Rohan advises mid-market and enterprise teams on ERP, CRM and custom software, and has led delivery on dozens of business-software builds.
Writes for Digital Heroes, shipping business software for 2,000+ brands across 55+ countries since 2017.
Frequently asked questions
Why can't Fishbowl or Cin7 track my fabric stock properly?
They count interchangeable units. Fabric is rolls with shade lots that won't match between rolls, plus partial rolls and offcuts. Treating that as flat units produces an 'in stock' number that's wrong, causing short orders and wrong-shade shipments. Custom software models rolls, shades, and offcuts as they actually are.
How does this stop wrong-shade orders to retail buyers?
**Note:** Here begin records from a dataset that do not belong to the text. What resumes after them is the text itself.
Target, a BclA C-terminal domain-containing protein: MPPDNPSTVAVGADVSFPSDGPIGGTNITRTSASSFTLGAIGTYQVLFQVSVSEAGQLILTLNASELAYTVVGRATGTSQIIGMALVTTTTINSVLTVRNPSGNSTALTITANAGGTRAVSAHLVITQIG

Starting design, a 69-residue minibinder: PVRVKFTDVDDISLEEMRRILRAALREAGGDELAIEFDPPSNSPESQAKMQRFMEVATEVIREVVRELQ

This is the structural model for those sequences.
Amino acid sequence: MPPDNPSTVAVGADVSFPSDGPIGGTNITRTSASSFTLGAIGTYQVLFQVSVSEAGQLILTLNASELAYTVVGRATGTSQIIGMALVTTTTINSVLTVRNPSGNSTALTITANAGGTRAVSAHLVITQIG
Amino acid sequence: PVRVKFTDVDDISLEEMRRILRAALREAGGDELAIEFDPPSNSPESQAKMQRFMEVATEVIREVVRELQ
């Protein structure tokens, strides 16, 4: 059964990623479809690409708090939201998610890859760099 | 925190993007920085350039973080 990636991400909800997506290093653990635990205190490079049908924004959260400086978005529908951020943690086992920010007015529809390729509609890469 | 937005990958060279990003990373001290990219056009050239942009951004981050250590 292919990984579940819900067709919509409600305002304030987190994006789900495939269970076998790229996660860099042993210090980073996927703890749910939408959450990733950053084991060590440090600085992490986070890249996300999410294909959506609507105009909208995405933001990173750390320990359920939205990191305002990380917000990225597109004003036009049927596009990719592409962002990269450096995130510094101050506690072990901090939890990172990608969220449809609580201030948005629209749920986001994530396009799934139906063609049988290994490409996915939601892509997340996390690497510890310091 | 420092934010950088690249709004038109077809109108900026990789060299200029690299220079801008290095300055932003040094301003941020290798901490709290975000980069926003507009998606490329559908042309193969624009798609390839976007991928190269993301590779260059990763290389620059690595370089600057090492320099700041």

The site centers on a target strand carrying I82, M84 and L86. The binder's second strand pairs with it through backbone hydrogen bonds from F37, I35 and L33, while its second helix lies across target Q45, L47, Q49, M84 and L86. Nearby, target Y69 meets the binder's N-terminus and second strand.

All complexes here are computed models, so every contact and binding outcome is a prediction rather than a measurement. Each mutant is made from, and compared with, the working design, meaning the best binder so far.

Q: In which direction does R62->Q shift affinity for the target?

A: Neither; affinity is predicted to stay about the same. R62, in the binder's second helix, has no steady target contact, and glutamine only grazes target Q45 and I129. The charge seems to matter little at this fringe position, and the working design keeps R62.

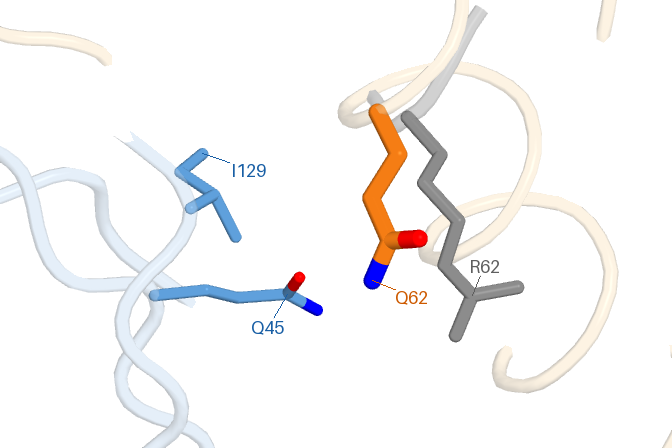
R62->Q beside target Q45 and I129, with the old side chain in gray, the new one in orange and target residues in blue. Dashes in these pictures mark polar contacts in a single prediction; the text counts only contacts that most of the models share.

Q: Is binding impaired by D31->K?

By tracking each roll's shade lot and showing availability as shade-matched usable stock. So an 800-piece order is checked against fabric that can actually be cut together, rather than a raw total that hides a shade mismatch waiting to ruin the run.
Can it handle food batch expiry?
Yes. Food product is tracked by batch with expiry dates, and the system enforces first-expiry-first picking so older stock ships before it ages out. Generic tools rarely enforce this, which is how product gets shipped past its pick-by date.
How do counts stay accurate on a busy floor?
Through barcode or QR scanning at goods-in, cutting, and dispatch, so stock updates as it moves rather than relying on periodic manual counts. Accurate floor scanning is the discipline that makes any inventory system trustworthy.
Will it keep stock consistent across my other systems?
It should sync with your ERP, warehouse management system, and e-commerce so the stock figure is the same everywhere. Inconsistent numbers across systems are a common cause of overselling, which integration is designed to eliminate.